By: Katy Flannery
Alan Dillon, the former Mayo GAA captain, turned Fine Gael politician has now set his sights on Dáil Éireann in the upcoming general election – A seat currently held by former Taoiseach Enda Kenny.
Dillion was speaking from the confines of Breaffy House, where he laid out his roadmap for the years ahead.
Dressed in a suit he smiled and shook my hand firmly and informed me he had just come from a funeral; “a full-time job now” he quipped.
Dillion possesses an undergrad degree in science and applied maths, and a masters in pharmaceutical science.
He then went back to education in 2011 to pursue a postgrad in education, qualifying him as a teacher.
“You could say I knocked a fair bit out of college,” he remarked in jest.
Dillon worked as a science teacher in Davitt College Castlebar before finding a job with Pharmaceutical giant Allergan in Westport.

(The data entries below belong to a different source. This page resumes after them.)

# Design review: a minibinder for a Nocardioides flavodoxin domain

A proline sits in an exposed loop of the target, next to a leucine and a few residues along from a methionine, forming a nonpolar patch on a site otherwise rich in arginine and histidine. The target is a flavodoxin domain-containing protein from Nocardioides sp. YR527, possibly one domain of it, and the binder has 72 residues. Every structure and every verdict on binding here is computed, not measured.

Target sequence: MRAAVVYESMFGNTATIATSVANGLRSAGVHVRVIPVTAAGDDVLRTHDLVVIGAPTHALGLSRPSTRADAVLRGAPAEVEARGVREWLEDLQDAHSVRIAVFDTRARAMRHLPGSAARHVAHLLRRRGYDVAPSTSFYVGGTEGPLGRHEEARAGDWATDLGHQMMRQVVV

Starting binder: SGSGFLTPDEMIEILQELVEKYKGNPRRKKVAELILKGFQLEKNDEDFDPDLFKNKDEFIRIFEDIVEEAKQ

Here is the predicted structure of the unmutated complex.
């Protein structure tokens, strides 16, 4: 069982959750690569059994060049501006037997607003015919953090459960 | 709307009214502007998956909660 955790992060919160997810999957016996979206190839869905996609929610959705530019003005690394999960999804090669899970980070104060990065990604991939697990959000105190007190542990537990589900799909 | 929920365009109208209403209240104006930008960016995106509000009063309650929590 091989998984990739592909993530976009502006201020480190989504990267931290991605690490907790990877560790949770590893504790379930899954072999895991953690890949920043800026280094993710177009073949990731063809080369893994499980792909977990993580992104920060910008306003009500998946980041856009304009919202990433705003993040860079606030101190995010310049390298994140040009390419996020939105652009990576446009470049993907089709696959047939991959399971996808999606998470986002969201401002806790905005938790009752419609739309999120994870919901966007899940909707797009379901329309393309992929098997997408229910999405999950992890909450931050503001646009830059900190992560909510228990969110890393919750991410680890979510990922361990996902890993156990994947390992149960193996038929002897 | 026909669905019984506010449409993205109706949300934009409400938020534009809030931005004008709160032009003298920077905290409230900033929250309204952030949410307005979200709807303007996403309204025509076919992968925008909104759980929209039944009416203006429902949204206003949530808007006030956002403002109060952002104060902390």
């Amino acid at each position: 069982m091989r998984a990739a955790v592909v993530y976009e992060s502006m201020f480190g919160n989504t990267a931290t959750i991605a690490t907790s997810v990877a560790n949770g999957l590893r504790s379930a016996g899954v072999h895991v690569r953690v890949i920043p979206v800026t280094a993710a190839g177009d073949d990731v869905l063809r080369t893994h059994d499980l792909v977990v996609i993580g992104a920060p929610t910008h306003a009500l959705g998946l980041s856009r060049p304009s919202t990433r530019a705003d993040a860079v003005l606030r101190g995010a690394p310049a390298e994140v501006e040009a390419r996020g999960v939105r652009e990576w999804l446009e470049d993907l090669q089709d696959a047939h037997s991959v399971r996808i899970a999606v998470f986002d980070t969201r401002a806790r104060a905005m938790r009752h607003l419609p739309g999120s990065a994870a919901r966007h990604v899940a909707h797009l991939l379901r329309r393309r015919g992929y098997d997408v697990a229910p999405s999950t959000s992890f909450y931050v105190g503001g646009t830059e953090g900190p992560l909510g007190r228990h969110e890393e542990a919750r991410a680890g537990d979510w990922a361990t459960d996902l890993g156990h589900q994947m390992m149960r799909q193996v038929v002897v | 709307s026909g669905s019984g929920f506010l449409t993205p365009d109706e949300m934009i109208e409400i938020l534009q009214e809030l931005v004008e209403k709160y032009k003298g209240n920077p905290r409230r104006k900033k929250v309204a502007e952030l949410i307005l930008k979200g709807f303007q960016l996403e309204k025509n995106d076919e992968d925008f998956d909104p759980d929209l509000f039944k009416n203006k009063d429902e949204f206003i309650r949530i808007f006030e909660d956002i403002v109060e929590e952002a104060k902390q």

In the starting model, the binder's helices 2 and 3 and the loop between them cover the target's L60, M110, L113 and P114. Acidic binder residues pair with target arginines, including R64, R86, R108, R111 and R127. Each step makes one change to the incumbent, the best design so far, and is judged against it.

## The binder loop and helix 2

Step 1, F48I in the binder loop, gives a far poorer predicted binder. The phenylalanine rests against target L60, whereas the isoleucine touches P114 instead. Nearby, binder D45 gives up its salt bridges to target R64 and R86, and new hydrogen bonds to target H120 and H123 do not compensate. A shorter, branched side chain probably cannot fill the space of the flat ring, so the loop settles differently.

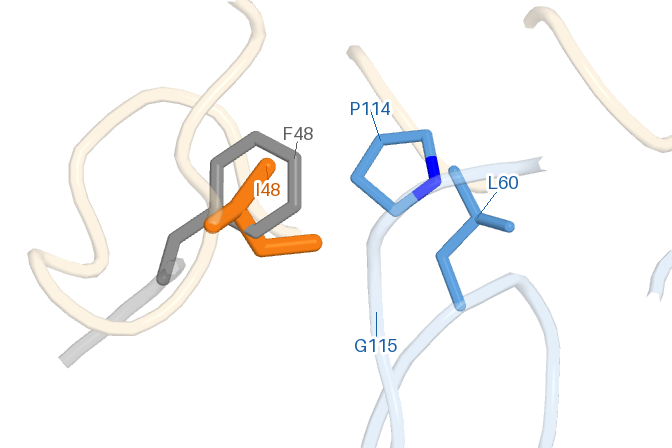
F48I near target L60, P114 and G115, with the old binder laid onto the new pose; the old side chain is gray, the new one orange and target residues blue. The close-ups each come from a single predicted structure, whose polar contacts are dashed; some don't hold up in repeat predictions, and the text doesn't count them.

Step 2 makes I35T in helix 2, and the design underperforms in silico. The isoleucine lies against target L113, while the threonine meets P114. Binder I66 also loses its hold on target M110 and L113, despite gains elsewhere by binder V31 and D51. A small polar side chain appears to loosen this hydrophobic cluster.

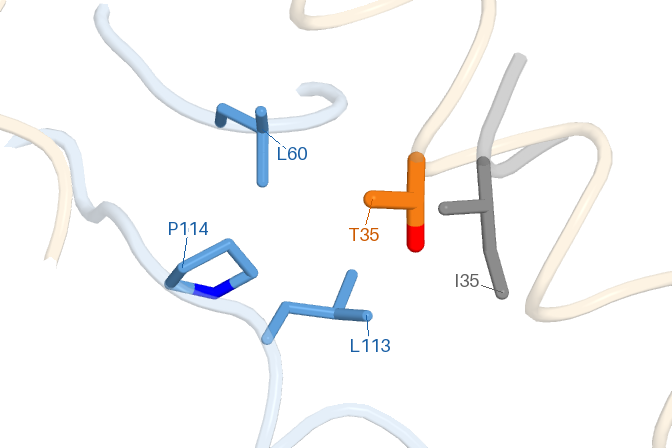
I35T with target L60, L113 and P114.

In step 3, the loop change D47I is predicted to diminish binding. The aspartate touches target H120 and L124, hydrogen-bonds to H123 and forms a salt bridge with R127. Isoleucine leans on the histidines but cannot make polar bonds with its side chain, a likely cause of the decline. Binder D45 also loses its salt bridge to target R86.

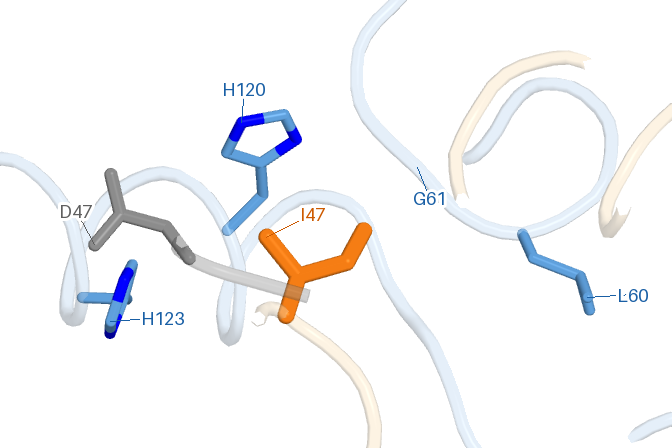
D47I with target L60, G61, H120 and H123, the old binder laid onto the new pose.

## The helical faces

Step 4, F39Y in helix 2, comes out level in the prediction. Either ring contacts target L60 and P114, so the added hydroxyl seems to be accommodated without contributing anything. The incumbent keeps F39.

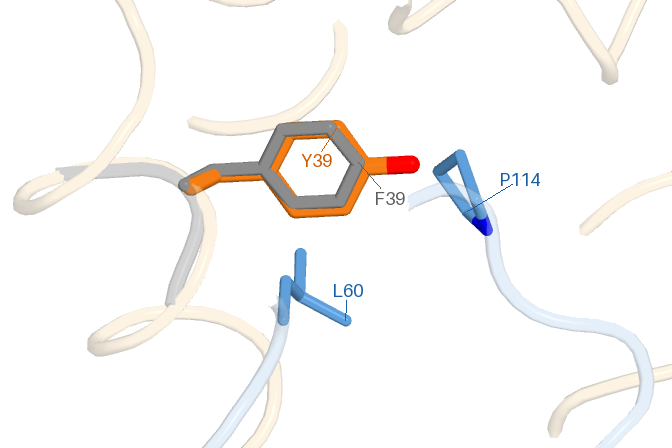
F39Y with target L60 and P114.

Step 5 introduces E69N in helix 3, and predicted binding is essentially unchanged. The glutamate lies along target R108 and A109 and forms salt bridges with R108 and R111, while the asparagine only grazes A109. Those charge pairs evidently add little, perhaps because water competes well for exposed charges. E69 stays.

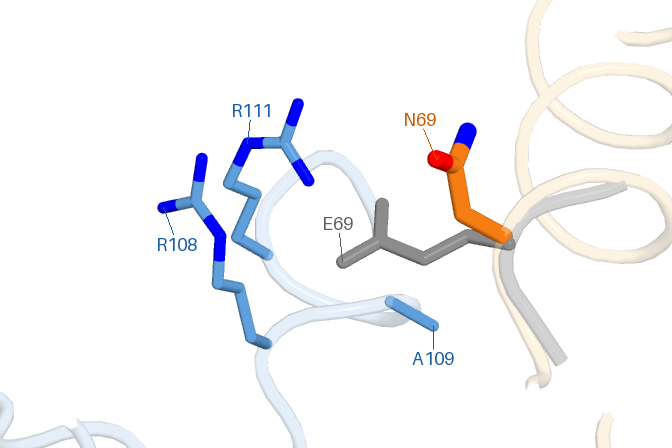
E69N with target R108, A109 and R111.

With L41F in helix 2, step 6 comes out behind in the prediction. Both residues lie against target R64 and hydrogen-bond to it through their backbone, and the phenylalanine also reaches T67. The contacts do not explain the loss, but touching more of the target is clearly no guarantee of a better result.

Dillion is not the first GAA star to become a politician (Jimmy Deenihan, Jack Lynch and John O’Mahony are also notable in that regard) but when asked if sports affected his decision to go into politics, Dillion was earnest in his appraisal.
“I’ve learned the values in sport do compliment me going into life, integrity, honesty, team work. I suppose they are the core values you need to be seen in the public arena. Also playing sport, especially playing for Mayo, you need to be very resilient, you need to be very thick skinned in terms of how you deal with situations. In football you are going to get criticised some days, some days you’re going to get praised. I think that’s the same as in public life.”
Dillion, 36, said that he would have gotten into politics earlier, but again, his love of his home county shone through.
He said “I would have liked to pursue politics earlier, but football was dominating everything that I did. I suppose playing for Mayo; you understand the pride and the passion the people have for the team and the people they represent.”
“When you’re in Croke Park and you look up into the stands you see people there who have so much pride for their county and the people that represent them, and you try to bring that then into public life.”
“You have to try to understand you have a responsibly to be a role model for a lot of people and be their person to go get things done.” he added.
Going from football to canvassing is a different ball-game, and to that end Dillion admits “It’s an interesting transition. There’s a lot of goodwill involved, people want to see you do well. It’s been a learning curve for the last couple of months.”
Reflecting on his athletic career as another chapter in his life open, Dillion contemplated on what the highlights were.
“In captaining Mayo, I was extremely privileged to do I think when you’re leading a group of county men into battle there’s nothing more special. Being part of the Mayo senior team for 15 years and having that durability to keep going after set back was also very very special. You only understand how privileged you are when you step away.”
Towards the end of the interview, Dillion gave his thoughts on how Mayo will fare in the upcoming GAA season.
“They have a fantastic chance Dublin going for 5 in a row. I think everyone will be out to take their scalp.”
If Dillion could claim a TD seat, that would be a scalp of his own.